Let’s not kid anyone. The oil companies are making a killing. They claim their profit margins are only 6 percent, but they’re all posting record profits while gas prices shoot out of sight. They’re making a ton of dough, but are they to blame for record gas prices?
They were recently hauled before Congress to explain themselves. They basically told Congress what was happening. Despite the high profits, it all boils down to supply and demand. At least that’s their story and they’re sticking to it. Even though our demand in America is down a bit, they say, it’s not enough to offset the demand in China. That’s not entirely correct, but China’s insatiable appetite for oil is part of the problem.
Why aren’t the Chinese curbing their oil consumption?
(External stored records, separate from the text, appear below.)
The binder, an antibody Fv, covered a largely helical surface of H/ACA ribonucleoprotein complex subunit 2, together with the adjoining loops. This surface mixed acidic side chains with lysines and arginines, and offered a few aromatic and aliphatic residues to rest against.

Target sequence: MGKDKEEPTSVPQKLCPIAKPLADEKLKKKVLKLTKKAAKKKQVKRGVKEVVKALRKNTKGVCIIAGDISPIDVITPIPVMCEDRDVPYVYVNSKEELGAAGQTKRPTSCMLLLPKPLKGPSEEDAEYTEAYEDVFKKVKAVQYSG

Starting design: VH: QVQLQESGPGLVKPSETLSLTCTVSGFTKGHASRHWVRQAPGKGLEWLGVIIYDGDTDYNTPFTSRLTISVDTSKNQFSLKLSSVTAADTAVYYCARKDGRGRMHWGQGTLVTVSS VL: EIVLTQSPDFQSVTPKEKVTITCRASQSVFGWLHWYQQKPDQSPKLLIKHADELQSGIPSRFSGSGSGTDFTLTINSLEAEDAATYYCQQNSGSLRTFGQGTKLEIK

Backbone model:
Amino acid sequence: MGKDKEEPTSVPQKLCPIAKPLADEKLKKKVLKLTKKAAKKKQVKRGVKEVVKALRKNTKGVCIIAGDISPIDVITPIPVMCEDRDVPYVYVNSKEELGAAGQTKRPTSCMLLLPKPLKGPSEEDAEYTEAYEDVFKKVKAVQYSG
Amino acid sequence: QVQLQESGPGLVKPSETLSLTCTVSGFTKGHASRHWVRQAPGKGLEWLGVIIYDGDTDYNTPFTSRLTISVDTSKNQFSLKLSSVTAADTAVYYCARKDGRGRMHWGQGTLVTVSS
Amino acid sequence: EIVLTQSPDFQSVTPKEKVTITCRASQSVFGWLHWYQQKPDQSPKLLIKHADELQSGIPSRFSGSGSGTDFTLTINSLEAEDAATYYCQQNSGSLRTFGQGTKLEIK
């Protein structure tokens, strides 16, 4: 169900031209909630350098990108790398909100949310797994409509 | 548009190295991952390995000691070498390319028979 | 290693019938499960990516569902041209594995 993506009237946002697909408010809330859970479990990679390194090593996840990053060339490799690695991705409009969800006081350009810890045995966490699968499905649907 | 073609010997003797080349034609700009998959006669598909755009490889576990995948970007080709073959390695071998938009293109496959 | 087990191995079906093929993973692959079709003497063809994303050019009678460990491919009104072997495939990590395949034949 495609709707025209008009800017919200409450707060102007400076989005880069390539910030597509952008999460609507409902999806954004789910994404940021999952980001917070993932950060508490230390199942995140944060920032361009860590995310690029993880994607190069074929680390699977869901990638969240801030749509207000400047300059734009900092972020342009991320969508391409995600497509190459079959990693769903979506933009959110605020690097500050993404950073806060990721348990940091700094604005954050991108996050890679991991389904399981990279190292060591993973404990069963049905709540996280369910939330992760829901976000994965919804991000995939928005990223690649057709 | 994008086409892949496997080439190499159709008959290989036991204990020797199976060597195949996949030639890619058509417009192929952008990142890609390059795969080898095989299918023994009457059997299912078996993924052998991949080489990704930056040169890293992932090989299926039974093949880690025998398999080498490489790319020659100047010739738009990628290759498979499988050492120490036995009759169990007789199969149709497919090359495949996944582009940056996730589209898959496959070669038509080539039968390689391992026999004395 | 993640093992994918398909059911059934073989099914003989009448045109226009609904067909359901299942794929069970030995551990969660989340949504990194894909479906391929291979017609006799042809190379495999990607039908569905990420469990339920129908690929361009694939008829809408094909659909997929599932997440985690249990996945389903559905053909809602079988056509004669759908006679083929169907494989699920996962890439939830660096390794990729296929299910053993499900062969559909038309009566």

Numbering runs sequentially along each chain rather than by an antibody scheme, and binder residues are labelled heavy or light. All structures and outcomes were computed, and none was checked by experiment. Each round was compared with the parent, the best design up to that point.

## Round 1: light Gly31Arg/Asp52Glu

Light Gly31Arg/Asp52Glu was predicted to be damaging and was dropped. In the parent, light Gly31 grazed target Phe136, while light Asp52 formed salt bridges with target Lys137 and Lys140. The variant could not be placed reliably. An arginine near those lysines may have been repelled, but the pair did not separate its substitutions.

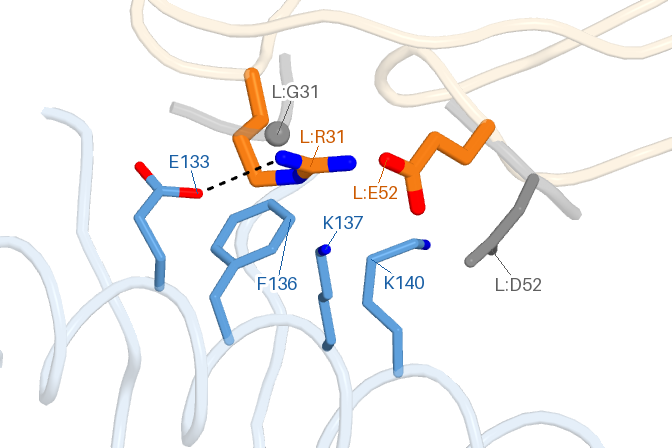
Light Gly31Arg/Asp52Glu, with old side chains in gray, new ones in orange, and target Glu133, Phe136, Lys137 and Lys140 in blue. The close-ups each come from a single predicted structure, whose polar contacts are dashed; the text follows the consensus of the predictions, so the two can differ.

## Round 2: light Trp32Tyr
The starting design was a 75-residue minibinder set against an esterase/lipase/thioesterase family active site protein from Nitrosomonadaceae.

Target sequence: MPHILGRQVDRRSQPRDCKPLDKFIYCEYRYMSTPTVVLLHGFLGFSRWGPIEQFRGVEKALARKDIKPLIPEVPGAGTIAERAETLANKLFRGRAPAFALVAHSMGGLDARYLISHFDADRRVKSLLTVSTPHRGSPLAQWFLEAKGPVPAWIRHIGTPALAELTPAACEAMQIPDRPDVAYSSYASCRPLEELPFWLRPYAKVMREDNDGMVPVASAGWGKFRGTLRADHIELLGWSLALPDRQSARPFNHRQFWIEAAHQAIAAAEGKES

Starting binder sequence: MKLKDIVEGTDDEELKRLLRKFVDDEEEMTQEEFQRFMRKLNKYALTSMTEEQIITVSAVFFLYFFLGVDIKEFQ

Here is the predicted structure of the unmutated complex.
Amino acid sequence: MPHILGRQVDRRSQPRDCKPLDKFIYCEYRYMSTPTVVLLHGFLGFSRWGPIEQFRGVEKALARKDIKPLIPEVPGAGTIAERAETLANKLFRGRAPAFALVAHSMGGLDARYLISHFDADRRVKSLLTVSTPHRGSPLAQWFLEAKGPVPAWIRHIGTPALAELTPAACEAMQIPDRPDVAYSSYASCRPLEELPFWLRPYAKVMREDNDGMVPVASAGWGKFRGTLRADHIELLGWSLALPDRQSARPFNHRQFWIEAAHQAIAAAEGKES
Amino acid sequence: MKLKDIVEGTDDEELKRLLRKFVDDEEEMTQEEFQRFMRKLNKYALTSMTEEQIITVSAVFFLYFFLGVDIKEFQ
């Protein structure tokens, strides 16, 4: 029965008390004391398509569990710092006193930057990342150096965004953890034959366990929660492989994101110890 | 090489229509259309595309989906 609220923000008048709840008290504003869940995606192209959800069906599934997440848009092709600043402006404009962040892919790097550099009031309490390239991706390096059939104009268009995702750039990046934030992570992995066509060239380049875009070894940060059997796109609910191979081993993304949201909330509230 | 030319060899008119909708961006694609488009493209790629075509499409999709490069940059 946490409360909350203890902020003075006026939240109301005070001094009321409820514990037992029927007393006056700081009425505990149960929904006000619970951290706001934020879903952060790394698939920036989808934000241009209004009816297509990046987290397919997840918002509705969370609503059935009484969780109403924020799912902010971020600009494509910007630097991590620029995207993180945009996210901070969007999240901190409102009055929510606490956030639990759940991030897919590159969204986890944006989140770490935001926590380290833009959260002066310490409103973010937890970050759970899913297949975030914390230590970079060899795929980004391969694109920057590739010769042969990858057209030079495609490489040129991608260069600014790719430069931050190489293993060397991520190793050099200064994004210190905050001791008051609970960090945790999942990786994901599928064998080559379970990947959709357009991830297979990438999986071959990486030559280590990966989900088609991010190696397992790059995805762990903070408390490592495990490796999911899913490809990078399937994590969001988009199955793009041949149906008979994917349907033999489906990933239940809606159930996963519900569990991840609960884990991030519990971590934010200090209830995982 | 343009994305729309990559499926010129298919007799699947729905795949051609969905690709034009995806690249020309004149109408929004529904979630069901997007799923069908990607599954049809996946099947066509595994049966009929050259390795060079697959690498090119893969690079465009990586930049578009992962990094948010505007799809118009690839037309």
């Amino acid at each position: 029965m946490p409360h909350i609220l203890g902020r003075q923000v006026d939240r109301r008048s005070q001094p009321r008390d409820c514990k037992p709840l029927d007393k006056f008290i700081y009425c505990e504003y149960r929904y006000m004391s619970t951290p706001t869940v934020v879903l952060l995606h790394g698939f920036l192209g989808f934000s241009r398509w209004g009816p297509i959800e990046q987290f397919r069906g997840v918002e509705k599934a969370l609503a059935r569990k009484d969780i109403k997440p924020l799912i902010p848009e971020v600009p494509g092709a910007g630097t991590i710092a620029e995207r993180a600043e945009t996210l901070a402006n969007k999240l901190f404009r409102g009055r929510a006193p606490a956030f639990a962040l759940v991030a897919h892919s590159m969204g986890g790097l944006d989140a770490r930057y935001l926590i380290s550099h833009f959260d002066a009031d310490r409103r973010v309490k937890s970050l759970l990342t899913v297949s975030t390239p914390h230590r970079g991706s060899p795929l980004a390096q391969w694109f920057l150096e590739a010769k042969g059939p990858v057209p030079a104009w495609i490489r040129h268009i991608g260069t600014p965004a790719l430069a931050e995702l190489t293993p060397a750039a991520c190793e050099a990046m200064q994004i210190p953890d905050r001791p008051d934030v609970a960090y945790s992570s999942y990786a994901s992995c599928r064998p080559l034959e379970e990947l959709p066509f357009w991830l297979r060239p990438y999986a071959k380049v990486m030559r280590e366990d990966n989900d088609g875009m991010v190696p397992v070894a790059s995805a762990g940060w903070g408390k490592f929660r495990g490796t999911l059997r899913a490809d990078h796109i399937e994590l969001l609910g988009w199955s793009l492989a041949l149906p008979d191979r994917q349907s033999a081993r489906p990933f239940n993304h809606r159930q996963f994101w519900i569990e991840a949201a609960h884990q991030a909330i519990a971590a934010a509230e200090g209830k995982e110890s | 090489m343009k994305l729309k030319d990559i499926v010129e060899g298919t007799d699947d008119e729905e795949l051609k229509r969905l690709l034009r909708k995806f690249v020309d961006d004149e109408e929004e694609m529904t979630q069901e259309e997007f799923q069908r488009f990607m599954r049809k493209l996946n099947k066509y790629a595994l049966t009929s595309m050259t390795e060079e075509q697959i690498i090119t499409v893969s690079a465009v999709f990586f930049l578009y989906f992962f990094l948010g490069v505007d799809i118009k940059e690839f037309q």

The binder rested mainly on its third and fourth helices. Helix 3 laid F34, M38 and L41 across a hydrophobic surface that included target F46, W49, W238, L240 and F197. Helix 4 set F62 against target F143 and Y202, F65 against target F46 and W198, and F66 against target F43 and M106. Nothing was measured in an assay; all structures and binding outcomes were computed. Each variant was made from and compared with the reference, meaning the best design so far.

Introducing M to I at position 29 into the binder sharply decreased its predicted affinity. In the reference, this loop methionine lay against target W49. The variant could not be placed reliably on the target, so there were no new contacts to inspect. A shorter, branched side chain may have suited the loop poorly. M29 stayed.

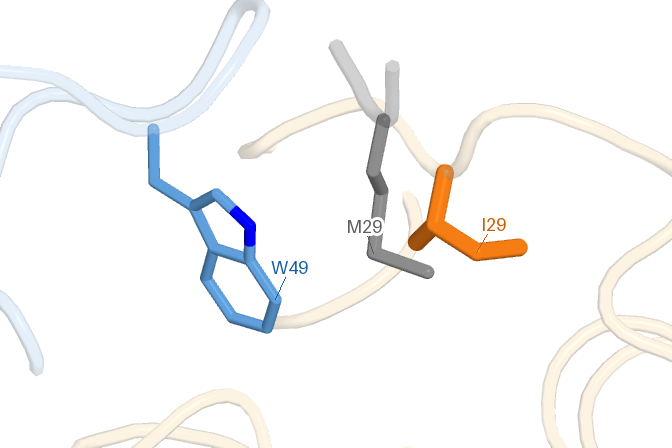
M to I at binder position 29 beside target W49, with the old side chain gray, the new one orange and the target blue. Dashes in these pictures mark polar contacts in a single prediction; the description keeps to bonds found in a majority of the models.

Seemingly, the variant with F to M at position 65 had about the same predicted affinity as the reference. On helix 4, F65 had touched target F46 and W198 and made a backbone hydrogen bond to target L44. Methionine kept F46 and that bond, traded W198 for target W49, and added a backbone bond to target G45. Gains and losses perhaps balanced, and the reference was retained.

Because their communist government subsidizes the gas. The Chinese should be feeling the squeeze just like us, but they’re paying the equivalent to a buck-fifty a gallon. If you were paying $1.50 per gallon would you be thinking about cutting back? Venezuela and Saudi Arabia do the same. Their people are paying somewhere around 15 cents per gallon. Keeping the price low not only short-circuits the market, it artificially drives up demand.
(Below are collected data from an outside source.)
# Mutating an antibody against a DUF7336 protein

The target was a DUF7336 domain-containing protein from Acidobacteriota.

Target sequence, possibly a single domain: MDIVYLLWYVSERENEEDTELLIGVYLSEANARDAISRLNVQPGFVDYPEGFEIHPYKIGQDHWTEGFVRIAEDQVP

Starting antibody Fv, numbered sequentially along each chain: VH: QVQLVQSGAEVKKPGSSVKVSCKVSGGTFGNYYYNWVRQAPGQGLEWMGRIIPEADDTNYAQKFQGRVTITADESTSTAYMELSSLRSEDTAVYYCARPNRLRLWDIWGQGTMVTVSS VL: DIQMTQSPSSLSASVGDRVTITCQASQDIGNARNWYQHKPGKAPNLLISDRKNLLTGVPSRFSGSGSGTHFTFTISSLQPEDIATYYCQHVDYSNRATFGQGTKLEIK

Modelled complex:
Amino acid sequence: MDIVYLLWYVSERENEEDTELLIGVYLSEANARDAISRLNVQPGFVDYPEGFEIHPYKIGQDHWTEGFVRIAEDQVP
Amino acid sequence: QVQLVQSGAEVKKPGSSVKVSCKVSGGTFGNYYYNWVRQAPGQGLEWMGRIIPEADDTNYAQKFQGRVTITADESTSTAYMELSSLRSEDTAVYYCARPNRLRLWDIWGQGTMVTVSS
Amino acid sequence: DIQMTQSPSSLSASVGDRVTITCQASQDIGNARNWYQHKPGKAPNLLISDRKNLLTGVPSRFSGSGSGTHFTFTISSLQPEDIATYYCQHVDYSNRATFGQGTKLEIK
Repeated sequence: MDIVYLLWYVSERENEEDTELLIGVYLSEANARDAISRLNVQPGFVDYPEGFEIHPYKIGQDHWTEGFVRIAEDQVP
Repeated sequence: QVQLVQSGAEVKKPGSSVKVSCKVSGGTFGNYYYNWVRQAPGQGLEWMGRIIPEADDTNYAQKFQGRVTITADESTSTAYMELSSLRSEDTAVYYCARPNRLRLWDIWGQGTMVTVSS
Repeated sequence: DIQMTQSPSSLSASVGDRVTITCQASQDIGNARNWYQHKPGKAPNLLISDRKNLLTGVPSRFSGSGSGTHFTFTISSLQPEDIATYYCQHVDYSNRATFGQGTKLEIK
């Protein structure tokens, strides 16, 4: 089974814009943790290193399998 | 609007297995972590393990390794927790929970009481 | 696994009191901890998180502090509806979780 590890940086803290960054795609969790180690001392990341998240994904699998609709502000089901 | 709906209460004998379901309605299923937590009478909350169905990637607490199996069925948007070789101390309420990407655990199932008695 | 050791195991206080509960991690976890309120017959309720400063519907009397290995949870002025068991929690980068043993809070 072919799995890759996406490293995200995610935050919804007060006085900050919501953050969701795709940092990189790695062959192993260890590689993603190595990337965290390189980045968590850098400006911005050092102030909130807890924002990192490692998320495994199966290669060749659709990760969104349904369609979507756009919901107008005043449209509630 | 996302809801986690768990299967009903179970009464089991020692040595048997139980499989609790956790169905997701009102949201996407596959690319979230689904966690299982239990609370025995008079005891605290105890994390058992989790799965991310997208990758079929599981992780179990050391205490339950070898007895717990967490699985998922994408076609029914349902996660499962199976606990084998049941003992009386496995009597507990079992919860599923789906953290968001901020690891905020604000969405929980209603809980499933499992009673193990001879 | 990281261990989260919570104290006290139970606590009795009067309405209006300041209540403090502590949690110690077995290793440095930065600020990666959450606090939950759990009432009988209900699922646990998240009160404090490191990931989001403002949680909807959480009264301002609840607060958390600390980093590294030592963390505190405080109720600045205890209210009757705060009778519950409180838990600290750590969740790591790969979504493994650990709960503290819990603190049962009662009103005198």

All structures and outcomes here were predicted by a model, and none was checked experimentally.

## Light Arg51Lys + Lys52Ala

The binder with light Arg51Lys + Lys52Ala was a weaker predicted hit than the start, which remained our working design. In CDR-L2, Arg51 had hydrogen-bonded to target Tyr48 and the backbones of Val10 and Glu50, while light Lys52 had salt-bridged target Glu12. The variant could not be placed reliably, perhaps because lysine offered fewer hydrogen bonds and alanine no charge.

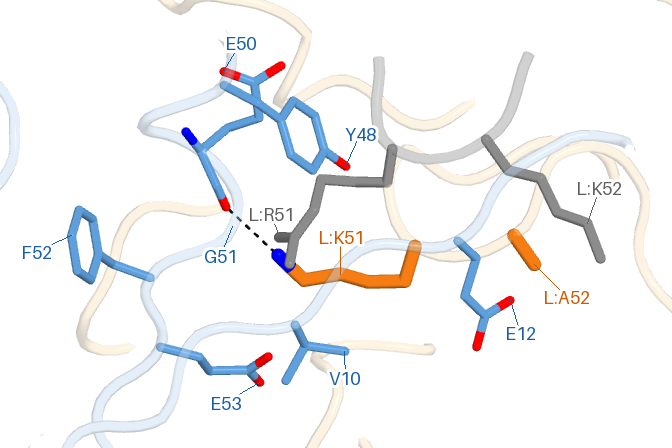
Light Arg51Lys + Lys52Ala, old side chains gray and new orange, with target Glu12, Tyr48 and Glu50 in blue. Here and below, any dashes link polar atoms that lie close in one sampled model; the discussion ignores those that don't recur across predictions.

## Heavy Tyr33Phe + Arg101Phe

Sen. Chuck Schumer of New York says if the Saudis increase their oil production by a million barrels per day, we would see prices at the pump drop by 60 cents. Yet, Schumer and the Democrats have repeatedly blocked attempts to drill in a miniscule patch of the Arctic National Wildlife Refuge, which experts say would yield twice that amount per day for the next 25 years.
It’s not like we haven’t seen this coming. Republicans in Congress have tried to open up drilling in ANWR for well over a decade. They actually passed a bill allowing it in 1995, but Bill Clinton vetoed it.
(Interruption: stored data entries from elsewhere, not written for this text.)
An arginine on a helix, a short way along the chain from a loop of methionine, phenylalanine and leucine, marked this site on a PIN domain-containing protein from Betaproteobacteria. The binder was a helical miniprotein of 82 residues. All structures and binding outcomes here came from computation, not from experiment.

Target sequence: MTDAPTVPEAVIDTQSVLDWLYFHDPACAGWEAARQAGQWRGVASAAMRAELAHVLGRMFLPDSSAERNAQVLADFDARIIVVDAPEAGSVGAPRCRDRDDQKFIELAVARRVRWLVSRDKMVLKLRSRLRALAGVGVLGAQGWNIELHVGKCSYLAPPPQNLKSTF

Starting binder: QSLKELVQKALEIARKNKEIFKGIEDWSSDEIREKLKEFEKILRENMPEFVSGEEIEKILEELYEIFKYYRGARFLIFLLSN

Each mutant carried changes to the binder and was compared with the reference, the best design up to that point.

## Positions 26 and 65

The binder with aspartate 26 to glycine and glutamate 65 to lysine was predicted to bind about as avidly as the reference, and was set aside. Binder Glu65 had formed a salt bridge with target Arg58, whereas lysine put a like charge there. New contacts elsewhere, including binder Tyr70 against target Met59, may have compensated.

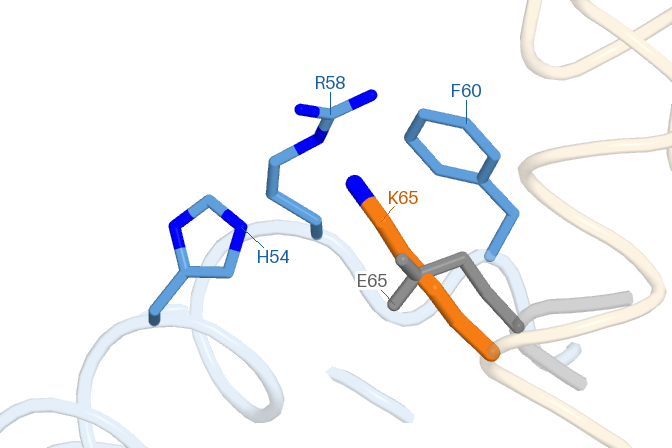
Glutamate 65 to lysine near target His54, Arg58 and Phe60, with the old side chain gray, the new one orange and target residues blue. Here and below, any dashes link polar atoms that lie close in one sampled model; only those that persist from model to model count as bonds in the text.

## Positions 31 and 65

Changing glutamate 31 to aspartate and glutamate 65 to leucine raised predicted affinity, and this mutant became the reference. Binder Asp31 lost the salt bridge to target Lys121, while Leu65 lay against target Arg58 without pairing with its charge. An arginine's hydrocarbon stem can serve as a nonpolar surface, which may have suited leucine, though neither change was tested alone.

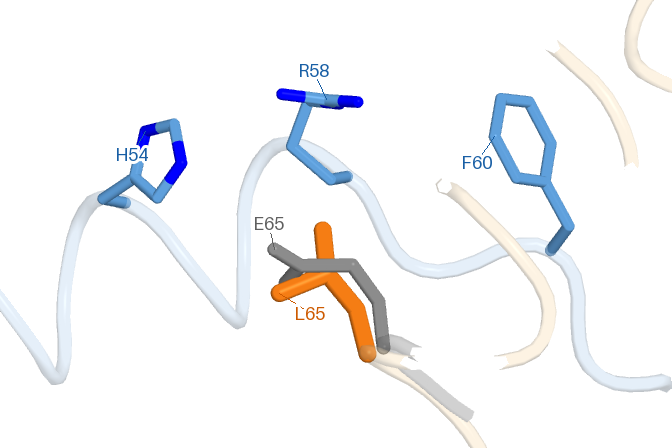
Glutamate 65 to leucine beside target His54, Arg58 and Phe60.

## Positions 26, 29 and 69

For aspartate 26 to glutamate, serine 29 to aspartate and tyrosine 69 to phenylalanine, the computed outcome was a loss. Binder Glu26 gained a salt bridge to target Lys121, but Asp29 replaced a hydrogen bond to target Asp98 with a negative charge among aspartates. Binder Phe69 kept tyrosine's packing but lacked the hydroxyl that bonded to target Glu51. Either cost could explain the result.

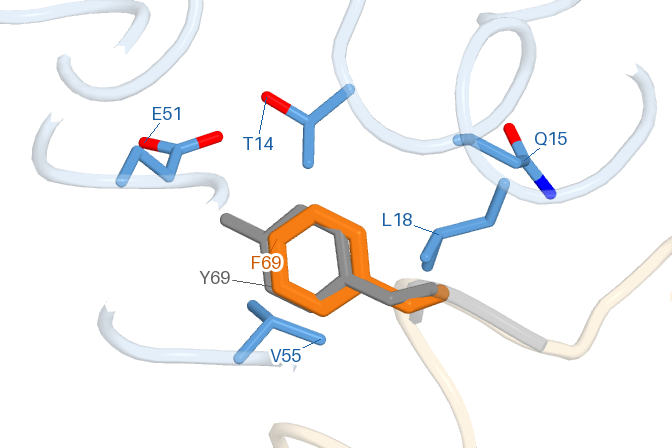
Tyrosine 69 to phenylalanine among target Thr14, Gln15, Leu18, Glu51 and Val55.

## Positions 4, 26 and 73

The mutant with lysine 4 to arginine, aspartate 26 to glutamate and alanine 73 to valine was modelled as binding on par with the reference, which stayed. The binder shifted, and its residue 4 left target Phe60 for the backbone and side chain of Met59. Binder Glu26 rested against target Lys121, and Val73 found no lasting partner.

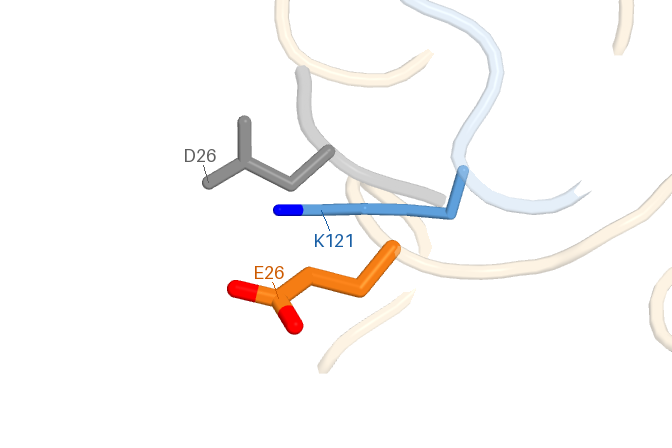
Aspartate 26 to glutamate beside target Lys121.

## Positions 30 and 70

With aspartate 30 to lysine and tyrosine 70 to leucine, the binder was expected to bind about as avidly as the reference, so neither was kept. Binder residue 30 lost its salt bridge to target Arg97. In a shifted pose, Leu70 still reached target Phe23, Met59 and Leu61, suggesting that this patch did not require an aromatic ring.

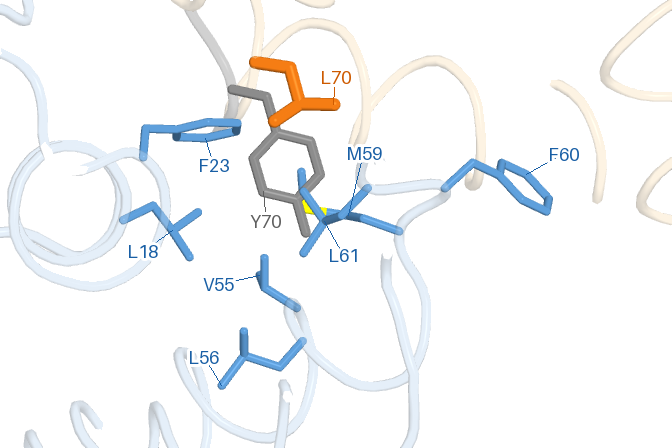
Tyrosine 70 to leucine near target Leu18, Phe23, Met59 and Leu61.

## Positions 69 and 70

To have a Democrat-controlled Congress now drag oil executives before them and demand answers is absurd. Yes, the oil folks are making a lot of money, but they’re making it because of our failure to plan for our future energy demands. The liberals in Congress have managed to bog down the refinery process with so much red tape that we haven’t seen a new refinery built in the United States since 1976. The U.S. Geological Survey recently issued a report confirming that there are major new oil reserves in an area called the Bakken. This area stretches across North Dakota, Montana and southeastern Saskatchewan. They estimate there is something like 3.65 billion barrels of oil there. Of course, the dirt people are blocking our getting at that oil, too.
But, the primary reason the oil prices are high isn’t the fault of Congress or Big Oil. There is the huge problem with oil speculators who are able to leverage their buying at a rate of 16-to-1. In other words, a $130 barrel of oil only costs them $8. They borrow?or leverage?the rest. Conservative estimates say speculators are driving the price of oil up by 60 percent! That means the $130-plus per barrel price that we’re seeing should actually be around $55.
Speculation is an important part of commodity trading when it’s limited to those actually planning to take delivery of the product. When speculators overrun the market looking for short-term gains, they artificially inflate the price. Perhaps we should require that speculators take delivery of the oil they buy. When a tanker truck shows up at someone’s house with about 1,000 barrels of oil to offload, maybe some of this nonsense will stop.